I am trying to derive the energy-momentum tensor of a Dirac field defined on a Riemann-Cartan background which is a space with a metric-compatible connection and non-zero torsion.

The action is

$$ S = \int_M \mathrm{d}^{3+1}x |e| \frac{i}{2} ( \bar{\psi} \gamma^\mu D_\mu \psi - \overline{D_\mu \psi} \gamma^\mu \psi ) $$

where $D_\mu \psi= \partial_\mu \psi - \frac{1}{8} \omega_{\mu a b} [ \gamma^a, \gamma^b ] \psi$. The energy-momentum tensor is defined as

$$ T^a_\mu \propto \frac{1}{|e|} \frac{\delta S}{\delta e^\mu_a}$$

Essentially, I need to evaluate the variation of $S$ with respect to $e$. Now I am unsure how the spin connection $\omega_{\mu a b}$ varies under a variation of the tetrad $e$. I am aware of this answer here, but it is for a space with zero torsion.

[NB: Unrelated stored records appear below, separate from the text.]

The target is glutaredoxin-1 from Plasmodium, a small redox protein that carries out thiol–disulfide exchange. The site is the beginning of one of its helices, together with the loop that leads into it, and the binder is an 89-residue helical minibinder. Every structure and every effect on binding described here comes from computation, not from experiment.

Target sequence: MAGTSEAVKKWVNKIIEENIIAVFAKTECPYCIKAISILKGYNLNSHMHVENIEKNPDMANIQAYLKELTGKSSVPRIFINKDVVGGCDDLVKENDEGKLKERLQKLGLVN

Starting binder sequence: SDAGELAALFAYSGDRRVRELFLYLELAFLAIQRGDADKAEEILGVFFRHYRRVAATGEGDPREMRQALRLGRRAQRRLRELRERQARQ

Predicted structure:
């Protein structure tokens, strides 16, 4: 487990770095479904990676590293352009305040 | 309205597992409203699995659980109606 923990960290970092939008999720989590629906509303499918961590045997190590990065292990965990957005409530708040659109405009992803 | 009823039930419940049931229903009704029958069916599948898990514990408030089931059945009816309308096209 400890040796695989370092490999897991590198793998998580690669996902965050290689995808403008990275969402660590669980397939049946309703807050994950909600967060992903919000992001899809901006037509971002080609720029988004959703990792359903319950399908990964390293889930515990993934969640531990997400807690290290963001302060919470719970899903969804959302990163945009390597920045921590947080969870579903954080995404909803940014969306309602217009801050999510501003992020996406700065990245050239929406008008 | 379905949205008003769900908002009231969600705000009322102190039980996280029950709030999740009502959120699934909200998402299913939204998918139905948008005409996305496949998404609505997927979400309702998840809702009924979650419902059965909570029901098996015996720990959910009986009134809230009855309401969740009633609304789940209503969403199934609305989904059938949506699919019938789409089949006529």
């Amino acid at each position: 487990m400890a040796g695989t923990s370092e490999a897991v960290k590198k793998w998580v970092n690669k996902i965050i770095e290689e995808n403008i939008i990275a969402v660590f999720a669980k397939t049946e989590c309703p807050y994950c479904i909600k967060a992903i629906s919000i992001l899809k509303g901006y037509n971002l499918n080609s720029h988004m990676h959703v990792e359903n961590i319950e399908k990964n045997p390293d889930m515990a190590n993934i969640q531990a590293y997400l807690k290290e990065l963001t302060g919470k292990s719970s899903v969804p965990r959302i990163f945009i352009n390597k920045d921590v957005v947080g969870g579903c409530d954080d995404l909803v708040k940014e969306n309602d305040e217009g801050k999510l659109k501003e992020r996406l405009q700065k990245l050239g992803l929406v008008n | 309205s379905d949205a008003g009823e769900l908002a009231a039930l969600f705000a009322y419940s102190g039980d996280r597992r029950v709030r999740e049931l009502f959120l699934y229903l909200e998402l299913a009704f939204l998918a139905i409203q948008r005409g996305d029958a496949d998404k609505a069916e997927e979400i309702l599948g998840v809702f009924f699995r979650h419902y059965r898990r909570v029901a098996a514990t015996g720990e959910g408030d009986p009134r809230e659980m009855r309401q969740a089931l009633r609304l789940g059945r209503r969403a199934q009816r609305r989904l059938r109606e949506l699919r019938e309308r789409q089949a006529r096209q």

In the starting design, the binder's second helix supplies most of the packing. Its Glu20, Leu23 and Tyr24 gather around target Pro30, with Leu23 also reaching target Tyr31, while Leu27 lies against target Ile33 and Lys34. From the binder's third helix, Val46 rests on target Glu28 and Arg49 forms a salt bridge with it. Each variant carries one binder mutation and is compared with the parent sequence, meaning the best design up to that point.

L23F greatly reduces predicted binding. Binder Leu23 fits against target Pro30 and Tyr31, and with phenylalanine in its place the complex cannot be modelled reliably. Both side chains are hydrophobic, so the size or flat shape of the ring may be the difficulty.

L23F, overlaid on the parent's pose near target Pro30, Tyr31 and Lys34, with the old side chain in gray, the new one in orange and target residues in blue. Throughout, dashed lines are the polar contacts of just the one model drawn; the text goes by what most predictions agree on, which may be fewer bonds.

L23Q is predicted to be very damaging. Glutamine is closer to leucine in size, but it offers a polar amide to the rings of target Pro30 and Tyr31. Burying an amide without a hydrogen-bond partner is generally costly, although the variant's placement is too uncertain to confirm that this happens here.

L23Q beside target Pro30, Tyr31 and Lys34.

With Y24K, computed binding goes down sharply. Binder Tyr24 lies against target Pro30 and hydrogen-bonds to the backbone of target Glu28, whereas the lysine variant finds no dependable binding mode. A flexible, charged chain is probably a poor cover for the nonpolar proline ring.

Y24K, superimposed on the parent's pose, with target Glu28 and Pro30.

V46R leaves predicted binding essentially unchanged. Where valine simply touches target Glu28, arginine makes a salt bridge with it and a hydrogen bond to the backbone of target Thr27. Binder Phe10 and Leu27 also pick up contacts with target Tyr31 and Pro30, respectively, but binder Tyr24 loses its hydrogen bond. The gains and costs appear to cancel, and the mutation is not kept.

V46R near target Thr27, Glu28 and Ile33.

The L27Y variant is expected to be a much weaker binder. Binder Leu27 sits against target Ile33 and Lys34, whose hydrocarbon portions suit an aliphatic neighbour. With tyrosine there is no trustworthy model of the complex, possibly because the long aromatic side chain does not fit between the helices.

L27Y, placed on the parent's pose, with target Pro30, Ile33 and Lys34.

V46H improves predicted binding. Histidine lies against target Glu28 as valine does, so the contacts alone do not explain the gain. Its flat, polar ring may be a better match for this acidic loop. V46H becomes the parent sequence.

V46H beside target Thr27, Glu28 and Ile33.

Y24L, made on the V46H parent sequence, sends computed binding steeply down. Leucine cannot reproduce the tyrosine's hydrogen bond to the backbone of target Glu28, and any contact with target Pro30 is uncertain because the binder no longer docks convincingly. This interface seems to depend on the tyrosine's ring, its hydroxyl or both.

We can split the spin-connection up as

$$ \omega_{\mu a b} = \tilde{\omega}_{\mu a b} + K_{\mu a b}$$

where $\tilde{\omega}_{\mu a b}$ the Levi-Civita connection and $K_{\mu a b}$ is the contortion tensor. $\tilde{\omega}_{\mu a b}$ depends on the dreibein and I know how this varies under $e_a^\mu$ but how does $K_{\mu a b}$ vary with respect to $e^\mu_a$?

Answer 1

First of all, your action $$ S = \int_M \mathrm{d}^{3+1}x |e| \frac{i}{2} ( \bar{\psi} \gamma^\mu D_\mu \psi - \overline{D_\mu \psi} \gamma^\mu \psi ) $$ is wrong. It should read $$ S = \int_M \mathrm{d}^{3+1}x |e| \frac{i}{2} ( \bar{\psi} e^\mu_a\gamma^a D_\mu \psi - \overline{D_\mu \psi} e^\mu_a\gamma^a \psi ). $$

And as for deriving the energy-momentum tensor, you should variate against spin connection $\omega_{\mu a b}$ and the tetrad $e$, independently. Follow these steps:

• Use the variation against $\omega_{\mu a b}$ to yield the torsion tensor. Use this non-zero torsion tensor equations to calculate $\omega_{\mu a b}$ as a function of $e$.
• Use the variation against $e$ to arrive at the the energy-momentum tensor. And substitute the $\omega_{\mu a b}$ in the energy-momentum tensor equation with the corresponding function of $e$ obtained from the first step.